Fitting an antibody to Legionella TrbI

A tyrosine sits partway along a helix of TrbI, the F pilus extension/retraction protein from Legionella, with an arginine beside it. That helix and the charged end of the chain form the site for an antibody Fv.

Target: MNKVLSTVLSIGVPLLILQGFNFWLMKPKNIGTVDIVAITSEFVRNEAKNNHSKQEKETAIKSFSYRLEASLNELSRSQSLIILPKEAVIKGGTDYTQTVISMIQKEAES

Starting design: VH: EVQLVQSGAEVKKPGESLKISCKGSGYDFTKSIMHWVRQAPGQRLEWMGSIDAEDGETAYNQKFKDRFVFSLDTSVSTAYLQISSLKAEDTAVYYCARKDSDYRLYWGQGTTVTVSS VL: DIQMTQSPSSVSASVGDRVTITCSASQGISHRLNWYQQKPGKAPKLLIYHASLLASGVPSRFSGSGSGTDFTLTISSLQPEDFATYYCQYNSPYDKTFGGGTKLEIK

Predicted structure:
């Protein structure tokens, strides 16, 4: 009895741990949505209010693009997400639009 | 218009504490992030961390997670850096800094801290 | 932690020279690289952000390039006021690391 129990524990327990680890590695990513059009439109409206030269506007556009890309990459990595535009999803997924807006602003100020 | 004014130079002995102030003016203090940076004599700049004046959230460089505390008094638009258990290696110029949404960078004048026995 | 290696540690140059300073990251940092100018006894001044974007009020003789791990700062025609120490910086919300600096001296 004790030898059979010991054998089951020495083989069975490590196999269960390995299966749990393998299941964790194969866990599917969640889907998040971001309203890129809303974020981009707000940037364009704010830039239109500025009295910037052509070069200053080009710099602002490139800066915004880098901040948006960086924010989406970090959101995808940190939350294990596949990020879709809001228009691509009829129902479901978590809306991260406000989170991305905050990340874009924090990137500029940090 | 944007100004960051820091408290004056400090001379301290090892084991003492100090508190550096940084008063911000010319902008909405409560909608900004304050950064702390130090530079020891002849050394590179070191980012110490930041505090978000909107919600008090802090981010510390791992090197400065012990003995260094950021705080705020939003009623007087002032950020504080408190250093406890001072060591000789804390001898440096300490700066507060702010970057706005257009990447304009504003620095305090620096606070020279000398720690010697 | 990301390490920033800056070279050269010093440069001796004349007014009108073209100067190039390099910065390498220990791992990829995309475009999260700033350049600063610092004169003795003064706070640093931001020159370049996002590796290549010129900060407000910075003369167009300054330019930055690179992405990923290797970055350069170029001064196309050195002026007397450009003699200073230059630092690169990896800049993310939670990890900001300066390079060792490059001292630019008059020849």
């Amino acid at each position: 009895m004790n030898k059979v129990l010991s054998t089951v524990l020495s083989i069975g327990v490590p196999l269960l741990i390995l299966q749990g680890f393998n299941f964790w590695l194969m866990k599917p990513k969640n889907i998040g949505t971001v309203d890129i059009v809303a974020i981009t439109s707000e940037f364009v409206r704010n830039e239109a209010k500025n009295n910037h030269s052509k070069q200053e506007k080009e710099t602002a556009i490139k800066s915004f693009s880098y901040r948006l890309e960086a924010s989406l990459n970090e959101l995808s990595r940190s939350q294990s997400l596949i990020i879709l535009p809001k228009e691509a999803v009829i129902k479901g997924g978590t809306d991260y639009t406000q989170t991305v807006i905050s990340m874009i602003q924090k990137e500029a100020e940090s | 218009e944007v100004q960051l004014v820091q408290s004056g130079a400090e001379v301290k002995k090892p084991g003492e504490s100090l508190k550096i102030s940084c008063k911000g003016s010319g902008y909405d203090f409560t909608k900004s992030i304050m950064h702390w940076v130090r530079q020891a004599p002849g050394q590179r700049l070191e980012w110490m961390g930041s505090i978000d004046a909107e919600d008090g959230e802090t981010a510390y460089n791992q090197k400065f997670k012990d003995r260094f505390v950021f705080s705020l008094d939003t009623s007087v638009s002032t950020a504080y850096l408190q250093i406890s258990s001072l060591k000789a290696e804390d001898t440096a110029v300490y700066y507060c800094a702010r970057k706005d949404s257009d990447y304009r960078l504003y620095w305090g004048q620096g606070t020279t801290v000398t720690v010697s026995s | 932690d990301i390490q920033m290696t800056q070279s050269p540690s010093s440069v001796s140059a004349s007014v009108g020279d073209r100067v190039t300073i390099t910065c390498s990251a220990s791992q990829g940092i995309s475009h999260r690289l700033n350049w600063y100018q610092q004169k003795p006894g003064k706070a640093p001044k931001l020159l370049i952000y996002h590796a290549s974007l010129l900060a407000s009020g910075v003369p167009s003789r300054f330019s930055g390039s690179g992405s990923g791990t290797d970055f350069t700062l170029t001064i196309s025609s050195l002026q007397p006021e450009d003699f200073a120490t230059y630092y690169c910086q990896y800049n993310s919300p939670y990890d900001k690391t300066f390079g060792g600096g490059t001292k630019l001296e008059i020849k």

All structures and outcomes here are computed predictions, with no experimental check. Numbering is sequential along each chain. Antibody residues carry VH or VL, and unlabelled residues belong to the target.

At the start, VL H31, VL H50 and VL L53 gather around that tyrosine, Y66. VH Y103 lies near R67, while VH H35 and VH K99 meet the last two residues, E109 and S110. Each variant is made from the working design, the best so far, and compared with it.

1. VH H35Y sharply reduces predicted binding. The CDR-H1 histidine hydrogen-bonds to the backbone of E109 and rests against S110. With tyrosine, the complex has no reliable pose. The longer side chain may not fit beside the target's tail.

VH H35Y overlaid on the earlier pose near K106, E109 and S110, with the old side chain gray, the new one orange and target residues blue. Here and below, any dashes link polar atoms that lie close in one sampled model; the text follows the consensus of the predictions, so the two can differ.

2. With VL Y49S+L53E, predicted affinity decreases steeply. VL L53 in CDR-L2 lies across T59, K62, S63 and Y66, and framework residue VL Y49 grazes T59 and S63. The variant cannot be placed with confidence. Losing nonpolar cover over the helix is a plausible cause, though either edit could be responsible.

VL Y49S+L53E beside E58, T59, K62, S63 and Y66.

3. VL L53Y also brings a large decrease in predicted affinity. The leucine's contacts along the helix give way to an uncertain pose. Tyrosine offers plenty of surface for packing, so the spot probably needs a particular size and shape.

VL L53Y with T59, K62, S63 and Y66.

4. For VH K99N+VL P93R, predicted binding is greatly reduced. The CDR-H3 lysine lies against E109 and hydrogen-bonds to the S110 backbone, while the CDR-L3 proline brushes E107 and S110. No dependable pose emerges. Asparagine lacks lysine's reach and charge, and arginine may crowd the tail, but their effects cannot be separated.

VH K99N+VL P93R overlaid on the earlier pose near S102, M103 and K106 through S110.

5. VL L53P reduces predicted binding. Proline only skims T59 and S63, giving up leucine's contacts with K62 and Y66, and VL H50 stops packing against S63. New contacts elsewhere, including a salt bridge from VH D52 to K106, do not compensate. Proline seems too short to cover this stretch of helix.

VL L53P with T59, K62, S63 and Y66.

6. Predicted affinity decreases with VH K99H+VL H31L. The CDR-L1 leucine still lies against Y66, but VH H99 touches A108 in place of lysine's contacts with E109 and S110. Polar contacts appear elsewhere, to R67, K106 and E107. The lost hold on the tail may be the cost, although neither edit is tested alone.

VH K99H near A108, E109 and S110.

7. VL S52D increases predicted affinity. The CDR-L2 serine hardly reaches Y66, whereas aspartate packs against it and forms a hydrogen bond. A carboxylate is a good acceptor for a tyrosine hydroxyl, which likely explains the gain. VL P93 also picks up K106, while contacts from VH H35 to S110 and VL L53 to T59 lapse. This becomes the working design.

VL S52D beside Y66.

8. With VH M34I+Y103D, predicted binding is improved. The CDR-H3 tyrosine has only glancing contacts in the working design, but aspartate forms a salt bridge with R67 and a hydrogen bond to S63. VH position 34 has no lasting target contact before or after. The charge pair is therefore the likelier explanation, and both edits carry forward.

*****

What the task requires =
Everything starting at the line containing "6. Predicted affinity" and ending at the line containing "VH K99H near A108, E109 and S110." in the records above should be repeated exactly, and only that.

Output below =
6. Predicted affinity decreases with VH K99H+VL H31L. The CDR-L1 leucine still lies against Y66, but VH H99 touches A108 in place of lysine's contacts with E109 and S110. Polar contacts appear elsewhere, to R67, K106 and E107. The lost hold on the tail may be the cost, although neither edit is tested alone.

VH K99H near A108, E109 and S110.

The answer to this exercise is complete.